David E. Olson , PhD
Psychedelics are psychoactive agents that can alter conscious perception and cognition; as a result, individuals exposed to these agents may have hallucinogenic experience. However, several scientists have developed interest in the past few years in using well-regulated doses or analogs of psychedelics in treating neuropsychiatric disorders. This webinar discusses the mechanistic action of psychedelics and its analogs and how it can be used to treat neuropsychiatric disorders.
Dr. David E Olson, the director of psychedelic and neurotherapeutics at UC Davis, discussed the effect of and mechanism of psychoplastogens, molecules that promote dendritic growth on cortical neurons. He introduced his talk with ketamine, a dissociative anesthetic that has currently been approved by the FDA for treatment of depression disorders. Dendritic growth restored to normal within 24 hours when ketamine was administered to stress-induced dendritic loss cortical neurons, Dr. Olson recounted. Although ketamine is an effective psychoplastogen, it is very nonspecific; thus, it binds to NMDA receptors which are ubiquitous in the brain.
To circumvent this challenge, Dr. Olson’s lab shifted to psychoplastogens such as DMT, LSD DOI etc., that activate 5HT-2A receptors. These receptors are largely expressed in the prefrontal cortex hence reducing high activity at other brain regions. Blockage of the 5HT-2A receptors by its antagonist resulted in the inhibition of dendritic growth promoted by these psychedelics. Neuroplasticity as well as improved functional activity of cortical neurons was sustained for 34 days after a ten-minute stimulation of these neurons with either DMT, LSD or DOI.
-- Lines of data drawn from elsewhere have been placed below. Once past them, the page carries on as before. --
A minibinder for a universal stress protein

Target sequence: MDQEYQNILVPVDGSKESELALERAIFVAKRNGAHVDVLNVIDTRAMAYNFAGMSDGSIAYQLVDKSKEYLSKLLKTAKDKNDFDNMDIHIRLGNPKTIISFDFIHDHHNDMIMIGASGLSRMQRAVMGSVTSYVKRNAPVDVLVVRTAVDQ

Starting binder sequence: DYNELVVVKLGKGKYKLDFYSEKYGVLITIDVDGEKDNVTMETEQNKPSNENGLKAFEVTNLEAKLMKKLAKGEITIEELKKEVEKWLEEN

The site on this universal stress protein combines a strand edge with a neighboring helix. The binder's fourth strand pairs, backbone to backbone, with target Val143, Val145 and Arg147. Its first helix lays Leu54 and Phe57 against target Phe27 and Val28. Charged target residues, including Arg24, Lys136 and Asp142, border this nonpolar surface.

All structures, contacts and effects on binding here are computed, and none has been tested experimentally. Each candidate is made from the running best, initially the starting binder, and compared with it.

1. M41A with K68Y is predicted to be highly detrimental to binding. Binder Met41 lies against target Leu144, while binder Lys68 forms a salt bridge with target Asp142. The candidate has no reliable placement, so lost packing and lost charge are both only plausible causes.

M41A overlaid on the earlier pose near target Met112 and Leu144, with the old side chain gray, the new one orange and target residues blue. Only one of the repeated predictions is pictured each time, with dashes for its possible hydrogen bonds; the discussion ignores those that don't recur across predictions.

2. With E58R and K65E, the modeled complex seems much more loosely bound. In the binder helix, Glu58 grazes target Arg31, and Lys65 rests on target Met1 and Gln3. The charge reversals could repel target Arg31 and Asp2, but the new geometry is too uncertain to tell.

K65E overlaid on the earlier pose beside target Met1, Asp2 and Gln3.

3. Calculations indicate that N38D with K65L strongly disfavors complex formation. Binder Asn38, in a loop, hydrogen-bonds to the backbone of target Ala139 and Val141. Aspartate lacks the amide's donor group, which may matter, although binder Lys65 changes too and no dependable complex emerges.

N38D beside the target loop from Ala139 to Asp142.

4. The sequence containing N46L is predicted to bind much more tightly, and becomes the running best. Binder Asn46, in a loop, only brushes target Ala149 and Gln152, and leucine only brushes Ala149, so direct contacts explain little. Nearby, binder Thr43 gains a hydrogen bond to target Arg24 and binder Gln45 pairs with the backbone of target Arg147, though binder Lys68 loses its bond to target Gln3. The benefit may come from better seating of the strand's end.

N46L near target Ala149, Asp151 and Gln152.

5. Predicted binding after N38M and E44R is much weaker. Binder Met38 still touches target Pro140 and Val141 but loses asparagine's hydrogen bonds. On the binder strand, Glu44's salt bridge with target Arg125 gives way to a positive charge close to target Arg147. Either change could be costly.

If these substances are good neuroplastic agents and have potential use for treatment of fear extinction, substance abuse, and stress related depression, Dr. Olson asks in the webinar why don’t we approve them. The answer is that the massive hallucinogenic effects it produced makes these drugs unsafe for these treatments. The question now becomes “how do we decouple the hallucinogenic effects from its anti-depressive action.”
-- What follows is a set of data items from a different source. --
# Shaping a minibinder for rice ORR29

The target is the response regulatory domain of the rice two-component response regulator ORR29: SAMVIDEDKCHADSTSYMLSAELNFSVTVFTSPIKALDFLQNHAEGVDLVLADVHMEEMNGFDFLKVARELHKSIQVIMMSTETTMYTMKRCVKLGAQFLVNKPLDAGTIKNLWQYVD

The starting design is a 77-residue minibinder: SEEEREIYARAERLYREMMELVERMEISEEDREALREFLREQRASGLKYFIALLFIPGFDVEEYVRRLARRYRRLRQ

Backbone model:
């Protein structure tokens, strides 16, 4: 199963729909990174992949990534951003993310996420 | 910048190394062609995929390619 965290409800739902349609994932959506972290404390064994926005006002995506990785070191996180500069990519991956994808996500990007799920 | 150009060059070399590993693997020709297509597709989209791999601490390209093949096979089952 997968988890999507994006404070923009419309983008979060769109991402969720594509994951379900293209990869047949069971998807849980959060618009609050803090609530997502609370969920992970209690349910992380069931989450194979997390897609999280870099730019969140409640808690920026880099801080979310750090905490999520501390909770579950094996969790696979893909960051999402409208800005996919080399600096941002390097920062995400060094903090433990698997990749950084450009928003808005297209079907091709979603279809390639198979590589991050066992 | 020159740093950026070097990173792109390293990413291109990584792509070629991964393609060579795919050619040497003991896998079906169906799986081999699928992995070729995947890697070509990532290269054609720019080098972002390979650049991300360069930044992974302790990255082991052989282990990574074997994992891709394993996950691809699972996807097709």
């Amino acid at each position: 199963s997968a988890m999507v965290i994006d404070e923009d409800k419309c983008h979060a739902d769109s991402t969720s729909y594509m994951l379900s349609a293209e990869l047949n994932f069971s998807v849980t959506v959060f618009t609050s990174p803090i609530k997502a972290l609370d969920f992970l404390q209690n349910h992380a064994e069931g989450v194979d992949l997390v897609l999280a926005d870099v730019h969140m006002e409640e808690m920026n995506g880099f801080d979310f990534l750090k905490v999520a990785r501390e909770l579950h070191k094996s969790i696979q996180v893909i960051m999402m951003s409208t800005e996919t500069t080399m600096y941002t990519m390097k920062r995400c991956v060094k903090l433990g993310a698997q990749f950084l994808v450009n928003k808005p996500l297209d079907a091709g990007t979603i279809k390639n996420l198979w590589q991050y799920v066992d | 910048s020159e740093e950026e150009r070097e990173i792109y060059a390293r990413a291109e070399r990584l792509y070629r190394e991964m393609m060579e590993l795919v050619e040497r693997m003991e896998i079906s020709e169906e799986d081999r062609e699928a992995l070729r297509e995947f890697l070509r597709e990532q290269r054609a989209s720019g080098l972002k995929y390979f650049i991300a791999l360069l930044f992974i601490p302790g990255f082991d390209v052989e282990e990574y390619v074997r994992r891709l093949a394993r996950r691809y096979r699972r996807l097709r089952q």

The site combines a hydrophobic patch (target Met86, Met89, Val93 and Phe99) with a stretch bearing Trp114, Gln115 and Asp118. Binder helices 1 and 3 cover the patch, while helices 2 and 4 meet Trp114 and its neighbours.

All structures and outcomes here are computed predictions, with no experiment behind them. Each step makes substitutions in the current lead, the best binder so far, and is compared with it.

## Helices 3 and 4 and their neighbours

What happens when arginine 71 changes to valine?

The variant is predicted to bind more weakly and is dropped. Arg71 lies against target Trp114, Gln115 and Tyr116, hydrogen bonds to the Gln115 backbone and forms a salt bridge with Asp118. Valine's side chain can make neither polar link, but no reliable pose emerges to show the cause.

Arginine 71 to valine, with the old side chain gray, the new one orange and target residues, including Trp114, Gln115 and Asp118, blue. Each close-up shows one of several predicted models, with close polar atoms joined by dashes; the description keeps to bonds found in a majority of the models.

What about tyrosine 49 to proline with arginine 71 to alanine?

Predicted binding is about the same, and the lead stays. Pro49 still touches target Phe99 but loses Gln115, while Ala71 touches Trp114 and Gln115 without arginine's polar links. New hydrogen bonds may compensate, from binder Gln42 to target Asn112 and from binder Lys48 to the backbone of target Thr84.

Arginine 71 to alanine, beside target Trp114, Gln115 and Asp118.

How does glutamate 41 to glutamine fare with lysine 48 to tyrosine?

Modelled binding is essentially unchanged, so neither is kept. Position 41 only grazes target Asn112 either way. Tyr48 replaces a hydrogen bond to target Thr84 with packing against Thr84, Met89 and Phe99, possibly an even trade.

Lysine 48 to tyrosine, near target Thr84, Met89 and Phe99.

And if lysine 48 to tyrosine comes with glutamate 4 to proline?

To answer this question, DMT analogs, i.e, 5-meo DMT and 6-meo iso DMT, were designed and tested for efficacy and hallucinogenic action using dendritic growth measurement and mouse head twitching respectively. Reduced hallucinogenic effects were recorded for the analogs with 6-meo iso DMT, producing minimal head twitching in the mouse. Also, Ibogain analogs demonstrated neuroplasticity effects comparable with DOI with a very minimal hallucinogenic effect. From this point, these analogs were tested for their anti-neuropsychiatric effects using different disease models. These analogs proved effective in ameliorating neurological disorders such as chronic depression, drug and alcohol abuse, fear extinction, etc., with minimal or no hallucinations.
This talk demonstrates the therapeutic potentials of psychedelic analogs in treatment of substance abuse and stress induced neurological disorders.